March 26, 2024 - Juan Carlos Jaramillo, M.D., Chief Medical Officer of Valneva, said in a press release, "Valneva's commitment to our vision – to live in a world in which no one dies or suffers from a vaccine-preventable disease – fuels our pursuit for preparedness solutions against the Zika virus. As global temperatures rise and rainfall increases, the habitat for disease-carrying mosquitoes expands, presenting an ongoing public health challenge."
March 20, 2024 - Valneva SE stated that a vaccine against the Zika virus would complement the Company's portfolio of travel vaccines against mosquito-borne diseases, which already includes IXCHIQ® and IXIARO®.

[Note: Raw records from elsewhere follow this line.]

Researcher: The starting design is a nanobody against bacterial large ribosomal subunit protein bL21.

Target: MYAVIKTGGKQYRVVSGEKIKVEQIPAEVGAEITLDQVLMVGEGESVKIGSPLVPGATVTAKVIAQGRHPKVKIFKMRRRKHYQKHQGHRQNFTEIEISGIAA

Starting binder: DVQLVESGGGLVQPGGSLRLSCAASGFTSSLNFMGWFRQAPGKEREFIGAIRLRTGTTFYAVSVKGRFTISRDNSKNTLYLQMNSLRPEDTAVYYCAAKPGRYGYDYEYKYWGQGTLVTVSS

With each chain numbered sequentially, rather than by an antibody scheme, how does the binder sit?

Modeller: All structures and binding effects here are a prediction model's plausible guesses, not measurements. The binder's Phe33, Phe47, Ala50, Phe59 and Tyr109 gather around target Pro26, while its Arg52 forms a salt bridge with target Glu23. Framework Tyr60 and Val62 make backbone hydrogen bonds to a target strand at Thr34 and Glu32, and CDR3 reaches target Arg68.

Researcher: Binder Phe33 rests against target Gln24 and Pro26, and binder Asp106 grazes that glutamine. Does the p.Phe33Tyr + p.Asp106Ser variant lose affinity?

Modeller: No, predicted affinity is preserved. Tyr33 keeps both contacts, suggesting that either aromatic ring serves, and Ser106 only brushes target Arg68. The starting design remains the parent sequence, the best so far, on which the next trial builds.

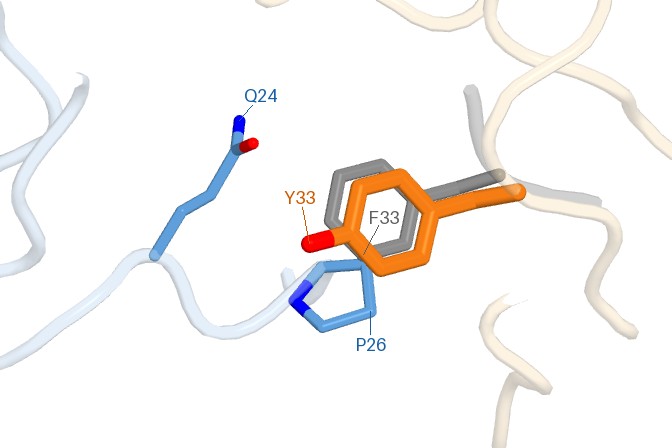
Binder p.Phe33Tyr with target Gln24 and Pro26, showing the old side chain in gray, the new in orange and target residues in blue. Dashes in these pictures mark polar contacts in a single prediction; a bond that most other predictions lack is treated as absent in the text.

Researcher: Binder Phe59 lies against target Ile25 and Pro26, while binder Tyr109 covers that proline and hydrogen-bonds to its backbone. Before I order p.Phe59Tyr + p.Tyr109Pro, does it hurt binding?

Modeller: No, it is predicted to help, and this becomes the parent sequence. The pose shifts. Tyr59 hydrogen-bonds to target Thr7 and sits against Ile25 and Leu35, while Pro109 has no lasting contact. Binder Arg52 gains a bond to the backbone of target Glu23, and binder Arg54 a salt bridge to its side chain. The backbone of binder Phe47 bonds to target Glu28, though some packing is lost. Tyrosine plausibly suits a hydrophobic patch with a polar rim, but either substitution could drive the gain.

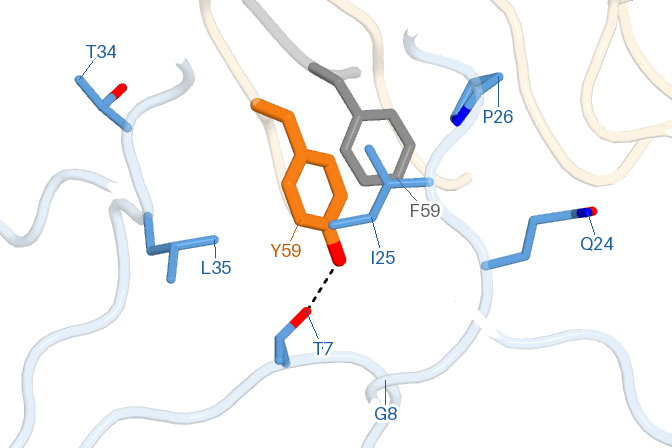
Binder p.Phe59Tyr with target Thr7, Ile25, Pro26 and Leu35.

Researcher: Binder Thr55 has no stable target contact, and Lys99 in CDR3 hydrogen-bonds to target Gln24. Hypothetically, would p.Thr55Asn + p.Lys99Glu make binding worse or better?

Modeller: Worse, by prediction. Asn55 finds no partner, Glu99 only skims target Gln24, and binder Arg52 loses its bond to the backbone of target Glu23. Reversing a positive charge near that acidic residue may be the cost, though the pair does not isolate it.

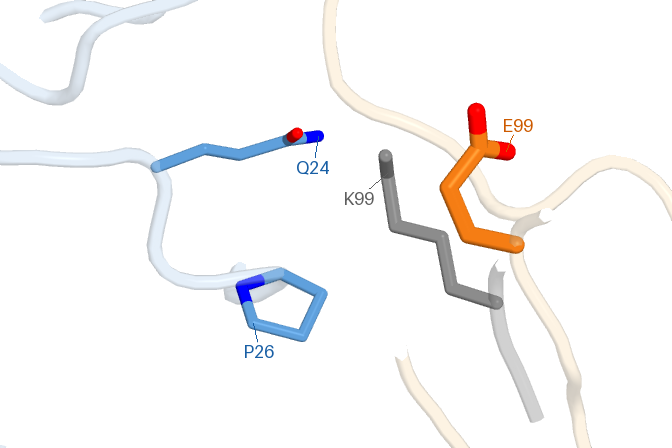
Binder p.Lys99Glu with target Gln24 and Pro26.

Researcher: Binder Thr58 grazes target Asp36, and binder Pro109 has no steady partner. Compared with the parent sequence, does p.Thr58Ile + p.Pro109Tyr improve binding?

November 9, 2023 - The Company announced the re-initiation of clinical development for ZIKA VACCINE CANDIDATE—VLA1601, with further program evaluation planned.
March 30, 2023 - Valneva's Chief Medical Officer, Juan Carlos Jaramillo, MD, will host a discussion on the opportunities and challenges of developing Zika vaccines on April 4, 2023.
VLA1601 Clinical Trial
In March 2024, Valneva initiated a Phase 1 clinical trial (NCT06334393) to investigate the safety and immunogenicity of VLA1601. As of November 4, 2025, the randomized controlled Phase 1 trial, VLA1601-102, enrolled approximately 150 participants aged 18 to 49 years in the U.S. Participants received two administrations of the highly purified, inactivated, aluminum-adjuvanted vaccine candidate VLA1601 at low, medium, or high doses, four weeks apart. In addition, the low dose of VLA1601 was evaluated with additional adjuvants, either the CpG 1018® adjuvant from Dynavax Technologies Corporation or the 3M-052-AF adjuvant from the Access to Advanced Health Institute. Data up to Day 57 (four weeks after the second dose) (Part A Analysis) showed that VLA1601 was generally safe and well-tolerated across all five treatment arms, with no safety concerns identified. Additionally, an independent Data Safety Monitoring Board found no safety issues. Two doses of VLA1601 were immunogenic across all five treatment arms investigated (i.e., alumadjuvanted Low, Medium, and High antigen dose; Low with additional adjuvants). The strongest immune response was observed in the double-adjuvant treatment arms (Low+alum+3M-052-AF and Low+alum+CpG1018) with statistically significantly higher neutralizing antibody titers (Geometric Mean Titers - GMTs) at Day 43 and Day 57 than in the single-adjuvant (alum) treatment arm. The immune response induced by the double-adjuvanted VLA1601 second-generation vaccine candidate was successfully improved compared to the first-generation vaccine candidate, with higher peak seroconversion rates (>93% vs 86%) and peak Geometric Mean Fold Increase of titers (>56 fold vs >7 fold)
Valneva concluded the Phase 1 trial for the first-generation vaccine (NCT03425149). It was first posted on February 7, 2018.